High-performance all-rounder

Our rating

4.5

2399.00

BikeRadar / Future Publishing

Published: October 17, 2013 at 7:00 am

Our review
Goes fast without beating you up – what more can you ask?

Felt’s Z series bikes might major on comfort, but they’ve got racing credentials too. They share construction and materials with the race-orientated F bikes, with higher front ends, longer back ends and more sloping top tubes, but the Zs have themselves found their way into the pro peloton if the occasion demands something a little more compliant.

The Z series bikes vary across the range in terms of materials and construction, but share distinctive angular looks. They’re differentiated from the F series by heavily sloped top tubes and a clear difference between the top and bottom halves of the frame.

  • HIGHS Excellent blend of performance and comfort, and good value
  • LOWS Wide-range cassette has big jumps between gears
  • BUY IF... You want something that goes fast without beating you up

The tapered head tube, bottom bracket and chainstays all pack plenty of material, while the top tube and seatstays are more slender. It’s largely a cosmetic feature, but we do like the integrated fork, which has a crease running up the outside of the carbon blades following through into the head tube. It’s good to see that Felt have made the Z4’s frame ready for an upgrade to Di2 too, with additional cable ports and battery bosses.

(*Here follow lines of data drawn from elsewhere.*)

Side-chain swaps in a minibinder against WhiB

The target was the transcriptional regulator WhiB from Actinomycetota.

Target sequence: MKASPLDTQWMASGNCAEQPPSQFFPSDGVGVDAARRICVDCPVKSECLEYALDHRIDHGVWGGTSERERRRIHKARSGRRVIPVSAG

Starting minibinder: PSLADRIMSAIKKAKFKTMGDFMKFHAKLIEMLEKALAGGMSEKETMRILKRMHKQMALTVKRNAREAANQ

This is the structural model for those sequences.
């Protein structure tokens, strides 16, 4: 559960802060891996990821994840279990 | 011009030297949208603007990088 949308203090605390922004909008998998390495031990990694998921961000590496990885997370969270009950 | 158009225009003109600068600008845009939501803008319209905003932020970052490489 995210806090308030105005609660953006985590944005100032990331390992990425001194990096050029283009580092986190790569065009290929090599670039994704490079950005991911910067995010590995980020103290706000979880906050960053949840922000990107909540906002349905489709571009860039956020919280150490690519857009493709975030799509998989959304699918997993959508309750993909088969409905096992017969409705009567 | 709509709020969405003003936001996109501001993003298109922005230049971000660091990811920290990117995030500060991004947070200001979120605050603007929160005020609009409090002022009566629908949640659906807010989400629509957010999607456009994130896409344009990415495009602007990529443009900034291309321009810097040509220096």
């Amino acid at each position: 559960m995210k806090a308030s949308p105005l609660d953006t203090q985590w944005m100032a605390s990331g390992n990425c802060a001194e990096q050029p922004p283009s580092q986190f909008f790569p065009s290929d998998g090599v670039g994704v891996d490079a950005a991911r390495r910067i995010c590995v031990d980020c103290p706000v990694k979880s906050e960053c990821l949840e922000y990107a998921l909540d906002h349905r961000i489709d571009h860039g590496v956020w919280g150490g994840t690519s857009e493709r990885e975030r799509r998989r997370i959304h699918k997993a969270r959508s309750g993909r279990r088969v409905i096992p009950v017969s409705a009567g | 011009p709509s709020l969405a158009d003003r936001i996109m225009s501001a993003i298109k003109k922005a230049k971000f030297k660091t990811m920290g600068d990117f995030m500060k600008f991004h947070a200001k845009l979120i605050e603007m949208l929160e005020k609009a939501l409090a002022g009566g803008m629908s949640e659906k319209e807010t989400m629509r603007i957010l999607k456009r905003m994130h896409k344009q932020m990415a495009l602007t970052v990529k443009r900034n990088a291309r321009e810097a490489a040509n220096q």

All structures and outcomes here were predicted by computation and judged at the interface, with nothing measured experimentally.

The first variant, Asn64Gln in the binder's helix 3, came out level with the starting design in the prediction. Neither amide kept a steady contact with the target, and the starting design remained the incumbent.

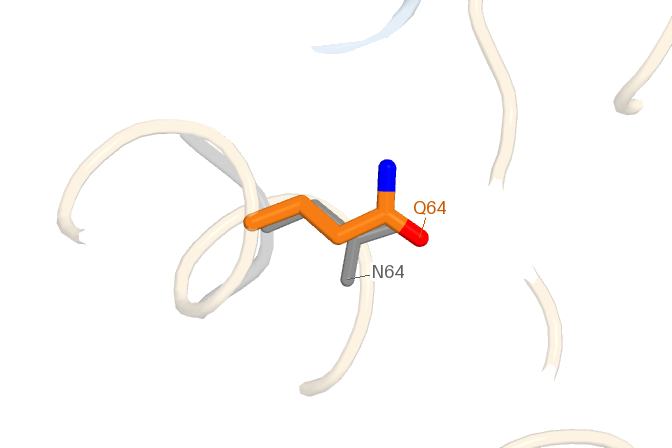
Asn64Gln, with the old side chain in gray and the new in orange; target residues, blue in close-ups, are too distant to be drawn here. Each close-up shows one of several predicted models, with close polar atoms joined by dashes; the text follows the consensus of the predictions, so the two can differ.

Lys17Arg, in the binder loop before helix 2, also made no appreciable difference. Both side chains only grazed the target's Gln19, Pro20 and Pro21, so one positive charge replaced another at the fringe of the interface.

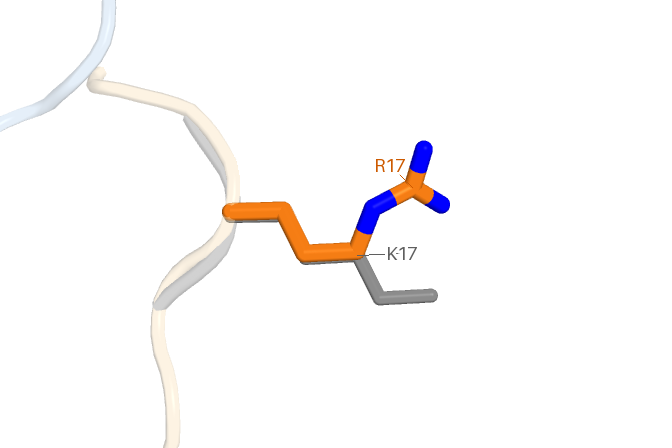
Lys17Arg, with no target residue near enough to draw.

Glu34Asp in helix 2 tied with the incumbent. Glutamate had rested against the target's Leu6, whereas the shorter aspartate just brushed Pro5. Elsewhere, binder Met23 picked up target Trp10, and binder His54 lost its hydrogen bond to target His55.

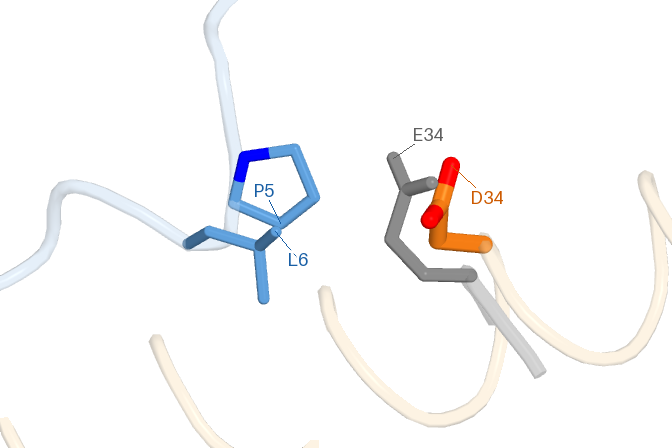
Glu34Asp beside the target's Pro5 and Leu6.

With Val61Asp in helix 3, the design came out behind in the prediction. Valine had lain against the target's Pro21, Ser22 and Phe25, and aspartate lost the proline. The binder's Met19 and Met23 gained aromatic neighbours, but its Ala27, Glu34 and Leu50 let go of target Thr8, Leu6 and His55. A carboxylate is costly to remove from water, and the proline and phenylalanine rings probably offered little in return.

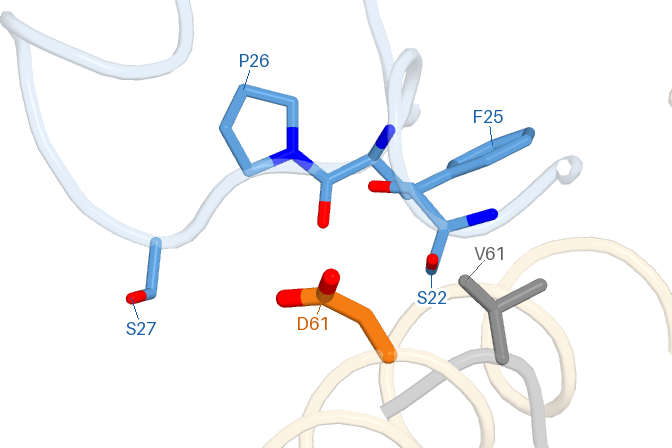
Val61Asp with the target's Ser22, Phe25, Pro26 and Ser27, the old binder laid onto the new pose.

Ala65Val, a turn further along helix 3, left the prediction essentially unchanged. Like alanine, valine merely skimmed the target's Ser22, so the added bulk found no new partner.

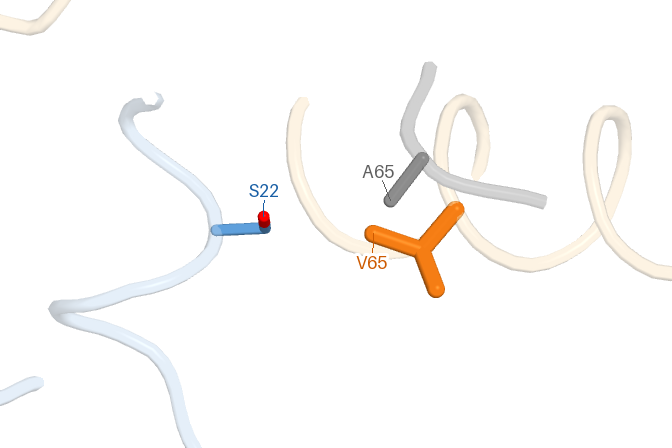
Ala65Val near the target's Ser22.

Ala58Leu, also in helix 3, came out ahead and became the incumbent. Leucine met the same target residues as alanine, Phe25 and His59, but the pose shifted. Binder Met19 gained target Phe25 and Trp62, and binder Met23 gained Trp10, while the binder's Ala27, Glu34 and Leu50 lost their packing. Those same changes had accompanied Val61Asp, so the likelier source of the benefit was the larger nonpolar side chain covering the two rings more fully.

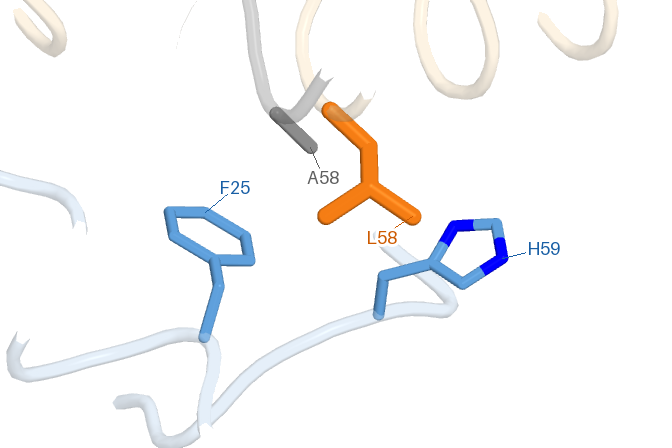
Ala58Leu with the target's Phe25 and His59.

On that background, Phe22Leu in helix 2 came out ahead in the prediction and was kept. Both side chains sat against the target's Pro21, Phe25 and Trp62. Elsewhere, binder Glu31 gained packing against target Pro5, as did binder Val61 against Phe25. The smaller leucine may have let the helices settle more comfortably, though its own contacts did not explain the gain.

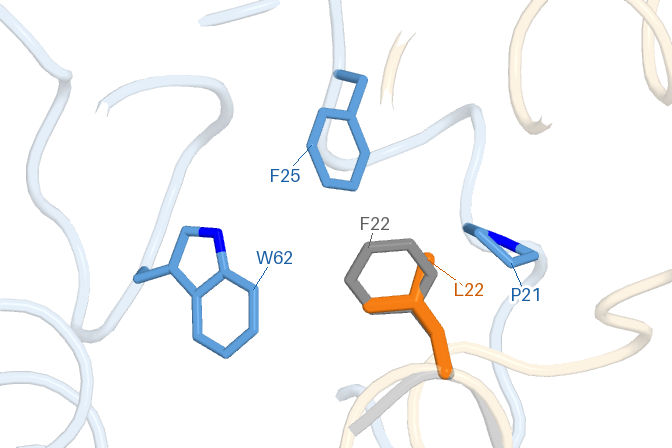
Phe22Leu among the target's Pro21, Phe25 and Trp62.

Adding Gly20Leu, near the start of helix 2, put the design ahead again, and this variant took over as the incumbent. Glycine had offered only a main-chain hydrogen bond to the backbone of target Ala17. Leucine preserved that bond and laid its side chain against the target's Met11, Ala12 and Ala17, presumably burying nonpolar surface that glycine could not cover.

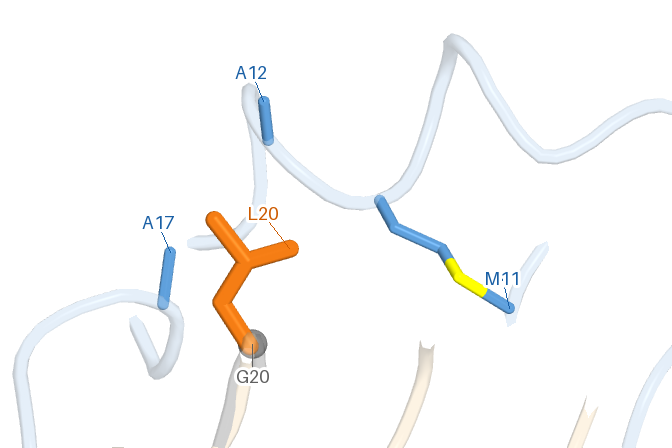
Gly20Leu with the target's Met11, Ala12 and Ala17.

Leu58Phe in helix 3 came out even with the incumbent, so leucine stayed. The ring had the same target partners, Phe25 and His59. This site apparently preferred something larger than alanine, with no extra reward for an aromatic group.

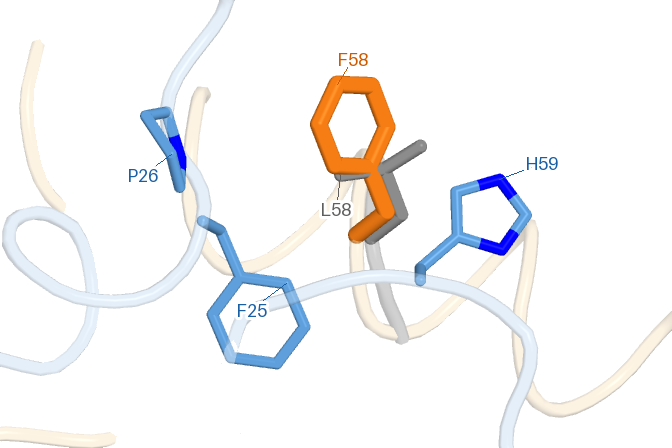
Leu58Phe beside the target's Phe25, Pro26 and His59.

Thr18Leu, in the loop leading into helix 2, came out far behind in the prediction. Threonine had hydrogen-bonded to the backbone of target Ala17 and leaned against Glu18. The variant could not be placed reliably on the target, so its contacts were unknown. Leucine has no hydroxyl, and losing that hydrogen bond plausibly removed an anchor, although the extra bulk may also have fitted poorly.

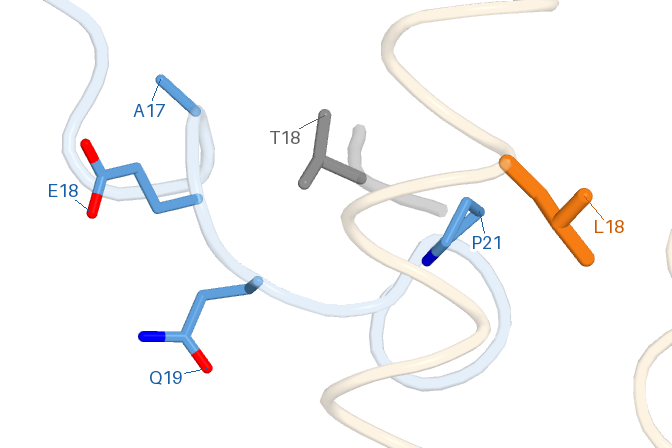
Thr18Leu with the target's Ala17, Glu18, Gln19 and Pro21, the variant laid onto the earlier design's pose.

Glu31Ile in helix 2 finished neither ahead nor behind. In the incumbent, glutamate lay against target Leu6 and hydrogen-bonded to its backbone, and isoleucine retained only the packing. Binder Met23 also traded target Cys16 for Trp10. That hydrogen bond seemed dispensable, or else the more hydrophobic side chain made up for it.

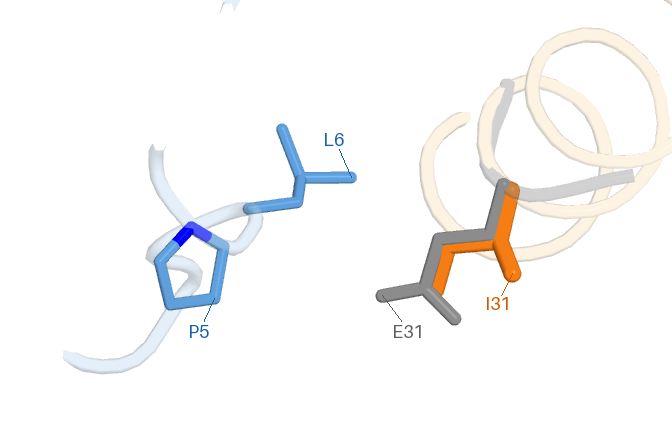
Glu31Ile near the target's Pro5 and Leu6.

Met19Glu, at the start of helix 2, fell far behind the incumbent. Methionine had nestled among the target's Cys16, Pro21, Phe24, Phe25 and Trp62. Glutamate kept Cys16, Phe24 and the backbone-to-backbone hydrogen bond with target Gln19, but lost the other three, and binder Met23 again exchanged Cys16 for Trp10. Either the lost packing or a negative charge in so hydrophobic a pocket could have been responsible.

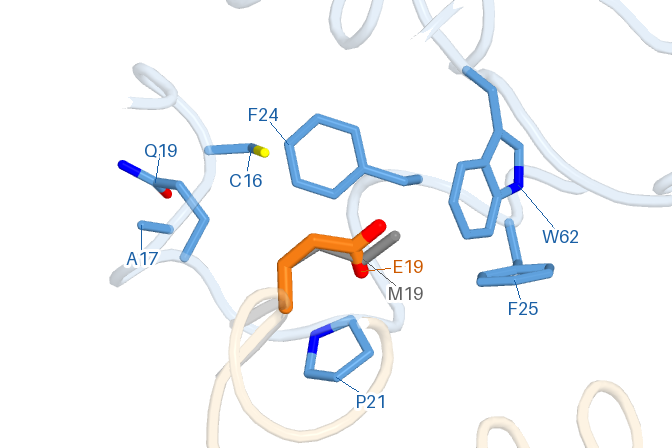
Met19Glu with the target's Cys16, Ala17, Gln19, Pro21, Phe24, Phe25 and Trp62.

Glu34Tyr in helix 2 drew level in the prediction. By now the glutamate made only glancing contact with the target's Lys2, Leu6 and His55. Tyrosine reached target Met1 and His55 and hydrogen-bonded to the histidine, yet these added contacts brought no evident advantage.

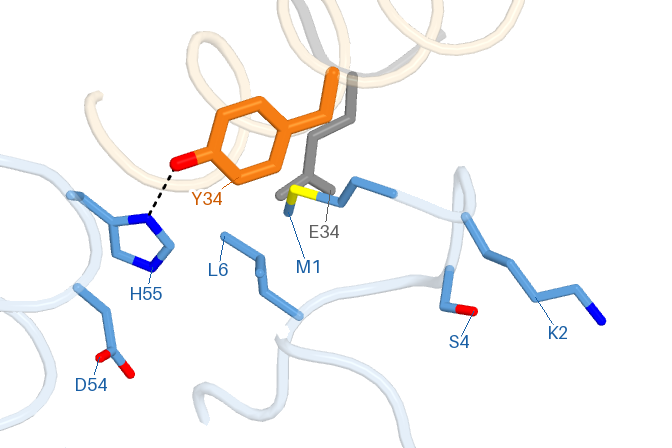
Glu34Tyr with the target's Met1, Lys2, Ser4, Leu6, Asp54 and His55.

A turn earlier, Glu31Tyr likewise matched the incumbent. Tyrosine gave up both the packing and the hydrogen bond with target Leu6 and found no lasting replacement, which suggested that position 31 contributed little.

It’s almost a full Shimano house on the Felt. Shimano don't have a BB30 chainset, so drive duties are taken up by FSA’s SL-K Light. Shifting across the FSA rings isn’t quite as smooth as Shimano, but the cranks are light and stiff.

The other non-Ultegra bit is the cassette, an all-steel Shimano 12-30 rather than Ultegra’s lightweight alloy-spidered unit. The cassette adds a bit of weight, but it’s in the middle of the wheel where it won’t do much harm. A 12-30 spread is a mixed blessing – you get wall-climbing low gears at the expense of some quite big jumps between gears in the lower half of the cassette.

Geometry is relatively steep with lively handling, and the head tube is somewhere in the middle of the length range, successfully hitting the Goldilocks ‘just right’ size – enough extra height for comfort, not so much that the front end gets vague.

Also just right is the balance between power delivery and comfort. The frame’s high-volume backbone does something useful with your pedalling efforts – slender seatstays, a skinny carbon post, 25mm tyres and gel bar tape all contribute to an impressively smooth ride on poor surfaces.